Tous les chiens ne sont pas pareils. Certains chiots jappent davantage et d’autres apprennent plus rapidement. La plupart des chiots sont adorables, tandis qu’une minorité n’évoque que la pitié. De nombreux chiots ont des maîtres généreux, mais quelques malchanceux sont mal-nourris. Devant ces différences, il n’est pas surprenant que chaque chiot récolte une vie lui étant propre.
La diversité des chiots a malheureusement un effet pervers : leur inégalité. Les chiots aussi ont des valeurs – peut-être la force, la ruse ou la bonne odeur? – et celles-ci ne sont pas manifestées également par chaque chiot. Voilà la naissance d’une hiérarchie! Cette structure pyramidale inévitable est-elle juste? Je dois dire qu’elle m’inquiète : ceux qui s’y trouvent en bas sont dangereusement loin du sommet ; seraient-ils même prisonniers de leur fâcheuse position?
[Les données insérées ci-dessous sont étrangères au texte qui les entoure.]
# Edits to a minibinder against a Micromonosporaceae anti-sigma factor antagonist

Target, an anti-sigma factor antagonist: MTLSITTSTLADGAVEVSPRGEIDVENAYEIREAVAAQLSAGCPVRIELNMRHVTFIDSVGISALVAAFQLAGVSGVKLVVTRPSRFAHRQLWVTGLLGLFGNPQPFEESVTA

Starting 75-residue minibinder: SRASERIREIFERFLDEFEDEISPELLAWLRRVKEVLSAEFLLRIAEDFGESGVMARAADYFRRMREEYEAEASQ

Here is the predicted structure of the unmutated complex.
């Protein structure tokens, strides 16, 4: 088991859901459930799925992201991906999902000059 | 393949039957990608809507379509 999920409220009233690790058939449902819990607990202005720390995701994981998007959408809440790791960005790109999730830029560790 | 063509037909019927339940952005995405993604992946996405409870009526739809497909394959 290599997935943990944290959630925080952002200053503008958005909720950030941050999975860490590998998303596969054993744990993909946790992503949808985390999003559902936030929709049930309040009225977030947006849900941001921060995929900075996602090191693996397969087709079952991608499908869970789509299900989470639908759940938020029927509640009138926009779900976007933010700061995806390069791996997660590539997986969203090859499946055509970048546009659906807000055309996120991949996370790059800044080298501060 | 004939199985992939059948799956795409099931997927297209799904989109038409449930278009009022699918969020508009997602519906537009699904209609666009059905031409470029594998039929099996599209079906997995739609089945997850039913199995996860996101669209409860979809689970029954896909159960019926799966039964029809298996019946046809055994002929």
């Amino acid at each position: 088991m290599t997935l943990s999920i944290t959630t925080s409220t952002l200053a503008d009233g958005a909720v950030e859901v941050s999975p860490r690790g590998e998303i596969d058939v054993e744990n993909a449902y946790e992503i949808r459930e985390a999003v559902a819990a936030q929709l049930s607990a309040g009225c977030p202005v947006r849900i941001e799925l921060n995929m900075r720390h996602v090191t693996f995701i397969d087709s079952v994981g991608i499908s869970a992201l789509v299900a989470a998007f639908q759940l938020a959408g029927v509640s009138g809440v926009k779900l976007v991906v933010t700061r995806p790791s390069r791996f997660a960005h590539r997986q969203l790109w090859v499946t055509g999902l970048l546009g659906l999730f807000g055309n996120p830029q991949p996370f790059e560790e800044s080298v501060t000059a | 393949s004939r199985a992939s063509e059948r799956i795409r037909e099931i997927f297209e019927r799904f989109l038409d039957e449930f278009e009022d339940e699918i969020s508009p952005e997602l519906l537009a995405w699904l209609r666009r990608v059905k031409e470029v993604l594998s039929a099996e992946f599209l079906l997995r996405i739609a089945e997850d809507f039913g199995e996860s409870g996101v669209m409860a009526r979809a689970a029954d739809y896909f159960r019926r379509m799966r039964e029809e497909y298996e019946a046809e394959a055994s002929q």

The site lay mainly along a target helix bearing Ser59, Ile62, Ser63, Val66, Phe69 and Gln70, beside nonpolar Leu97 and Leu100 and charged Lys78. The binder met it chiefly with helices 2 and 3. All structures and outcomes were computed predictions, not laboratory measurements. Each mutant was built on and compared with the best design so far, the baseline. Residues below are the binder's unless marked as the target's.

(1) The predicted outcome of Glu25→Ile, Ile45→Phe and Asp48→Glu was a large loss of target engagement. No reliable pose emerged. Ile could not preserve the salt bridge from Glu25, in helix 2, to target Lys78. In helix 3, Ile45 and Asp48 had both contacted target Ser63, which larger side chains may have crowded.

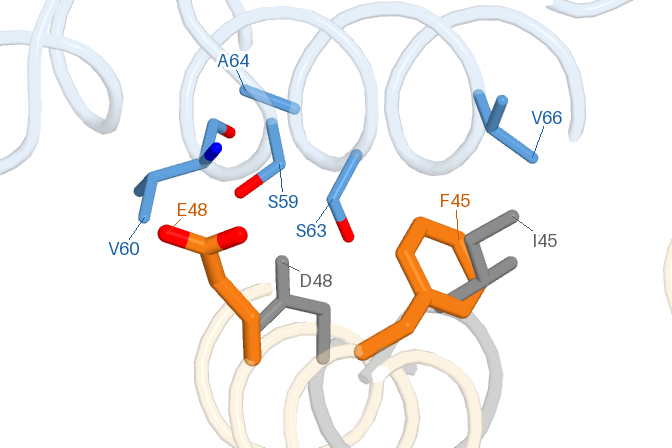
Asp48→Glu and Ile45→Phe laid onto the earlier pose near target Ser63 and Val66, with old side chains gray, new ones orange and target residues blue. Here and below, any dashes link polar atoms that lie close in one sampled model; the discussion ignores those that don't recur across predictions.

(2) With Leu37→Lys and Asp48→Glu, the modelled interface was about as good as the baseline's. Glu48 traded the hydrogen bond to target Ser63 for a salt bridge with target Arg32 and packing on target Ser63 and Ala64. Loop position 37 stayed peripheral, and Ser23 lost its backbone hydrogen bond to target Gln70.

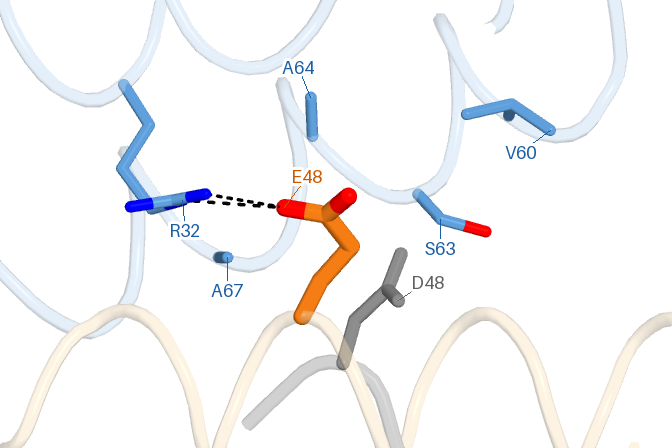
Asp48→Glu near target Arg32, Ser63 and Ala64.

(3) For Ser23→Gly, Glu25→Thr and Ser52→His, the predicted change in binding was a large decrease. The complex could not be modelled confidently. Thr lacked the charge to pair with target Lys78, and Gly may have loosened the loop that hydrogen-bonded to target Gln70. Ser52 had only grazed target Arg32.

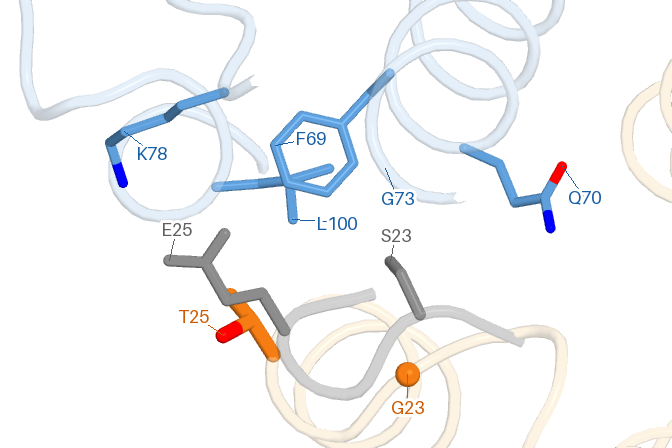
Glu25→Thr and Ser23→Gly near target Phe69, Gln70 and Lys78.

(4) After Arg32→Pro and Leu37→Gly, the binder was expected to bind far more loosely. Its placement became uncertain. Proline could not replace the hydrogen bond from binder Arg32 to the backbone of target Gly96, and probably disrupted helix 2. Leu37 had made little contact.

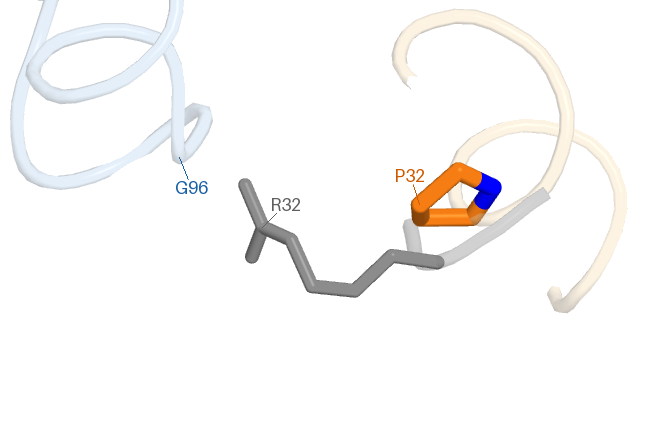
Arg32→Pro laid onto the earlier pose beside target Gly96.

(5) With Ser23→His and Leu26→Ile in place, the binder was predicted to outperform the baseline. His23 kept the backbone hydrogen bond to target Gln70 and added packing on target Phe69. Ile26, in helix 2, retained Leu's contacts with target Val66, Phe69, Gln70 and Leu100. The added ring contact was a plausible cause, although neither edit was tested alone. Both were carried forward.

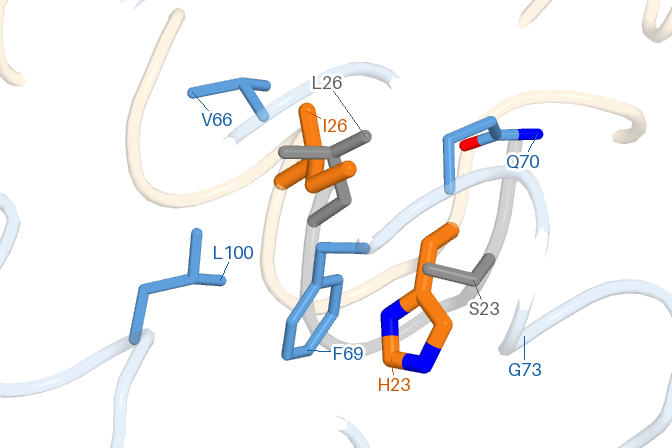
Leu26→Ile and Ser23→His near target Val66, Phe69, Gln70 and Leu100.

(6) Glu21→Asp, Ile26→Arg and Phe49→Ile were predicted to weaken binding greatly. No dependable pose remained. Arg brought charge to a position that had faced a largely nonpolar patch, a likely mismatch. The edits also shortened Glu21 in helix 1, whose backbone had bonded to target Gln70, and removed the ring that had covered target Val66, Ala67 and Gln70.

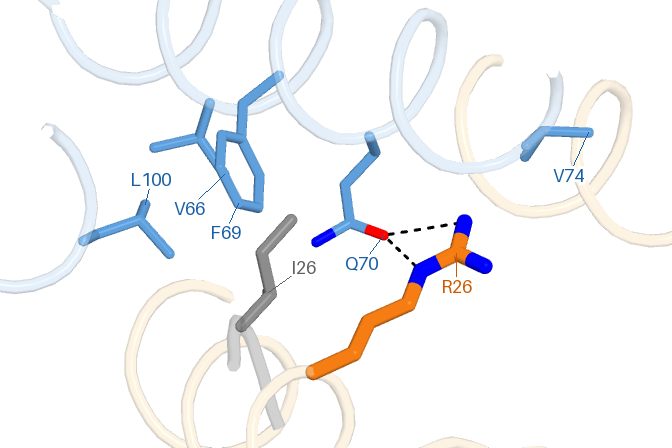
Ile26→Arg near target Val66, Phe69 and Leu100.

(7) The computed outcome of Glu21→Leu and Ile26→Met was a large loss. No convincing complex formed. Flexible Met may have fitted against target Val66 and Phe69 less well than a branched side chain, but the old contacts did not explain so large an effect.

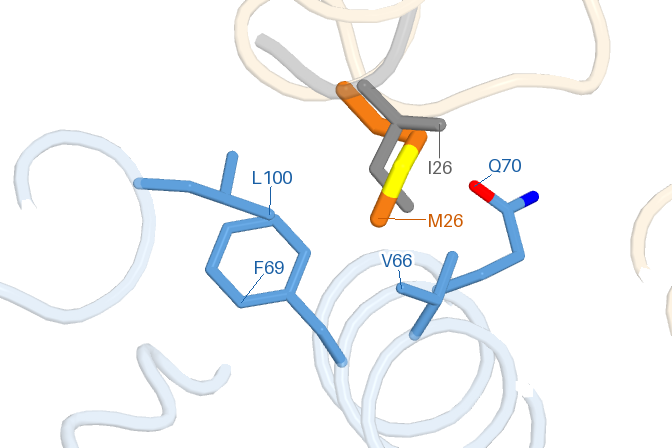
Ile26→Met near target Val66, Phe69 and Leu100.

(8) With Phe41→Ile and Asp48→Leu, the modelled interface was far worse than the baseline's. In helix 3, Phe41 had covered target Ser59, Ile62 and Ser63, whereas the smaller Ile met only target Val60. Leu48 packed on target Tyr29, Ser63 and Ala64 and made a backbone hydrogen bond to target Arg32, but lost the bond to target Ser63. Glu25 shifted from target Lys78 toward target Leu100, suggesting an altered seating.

Comment réconcilier la diversité et la liberté de chaque chiot avec cette dangereuse inégalité? Peut-être en remontant le plancher de la hiérarchie en formulant certains principes : tout chiot a le droit de poursuivre le succès et le bonheur! Redistribuons ainsi des croquettes au chiot mal-pris pour réduire l’effet de sa misère ; qu’elle soit due à sa malchance ou ses piètres choix. La dignité du chiot mérite qu’on lui tende la patte, même à répétition.
Toutefois, malgré l’aide offerte, l’égalité des chiots sera assurément limitée. Certains seront retreints par leurs capacités, d’autres par leur volonté ou même quelques-uns par leur irrémédiable mauvaise fortune. Que faire de cette inégalité persistante? Faut-il l’accepter? La possibilité pour chacun d’atteindre son plein potentiel : est-ce la seule mesure d’un système juste?
J’en vois pour qui cela n’est pas assez. « Tous doivent être égaux! » s’alarment-ils. « Mort à toutes les inégalités, peu importe leur cause, ou le prix à payer! » J’ai déjà entendu cette voix : c’est celle du tyran. Devant leur incapacité à tirer tous les chiots jusqu’en haut de la hiérarchie, ces justiciers autoproclamés s’irritent. Une idée sombre traverse soudain leur esprit, comme un éclair noir: « Qu’on écrase les chiots du sommet! ». Sous l’excuse de la compassion, les voilà devenus persécuteurs.
Voici leur révélation : la parfaite égalité ne peut être atteinte qu’en opprimant les chiots qui se démarquent de la meute. Vous prêchez pour l’égalité ; êtes-vous prêts à en payer le prix?
Vous cuisinez peut-être mieux que moi, mais si je jette nos gâteaux par terre, nous serons égaux.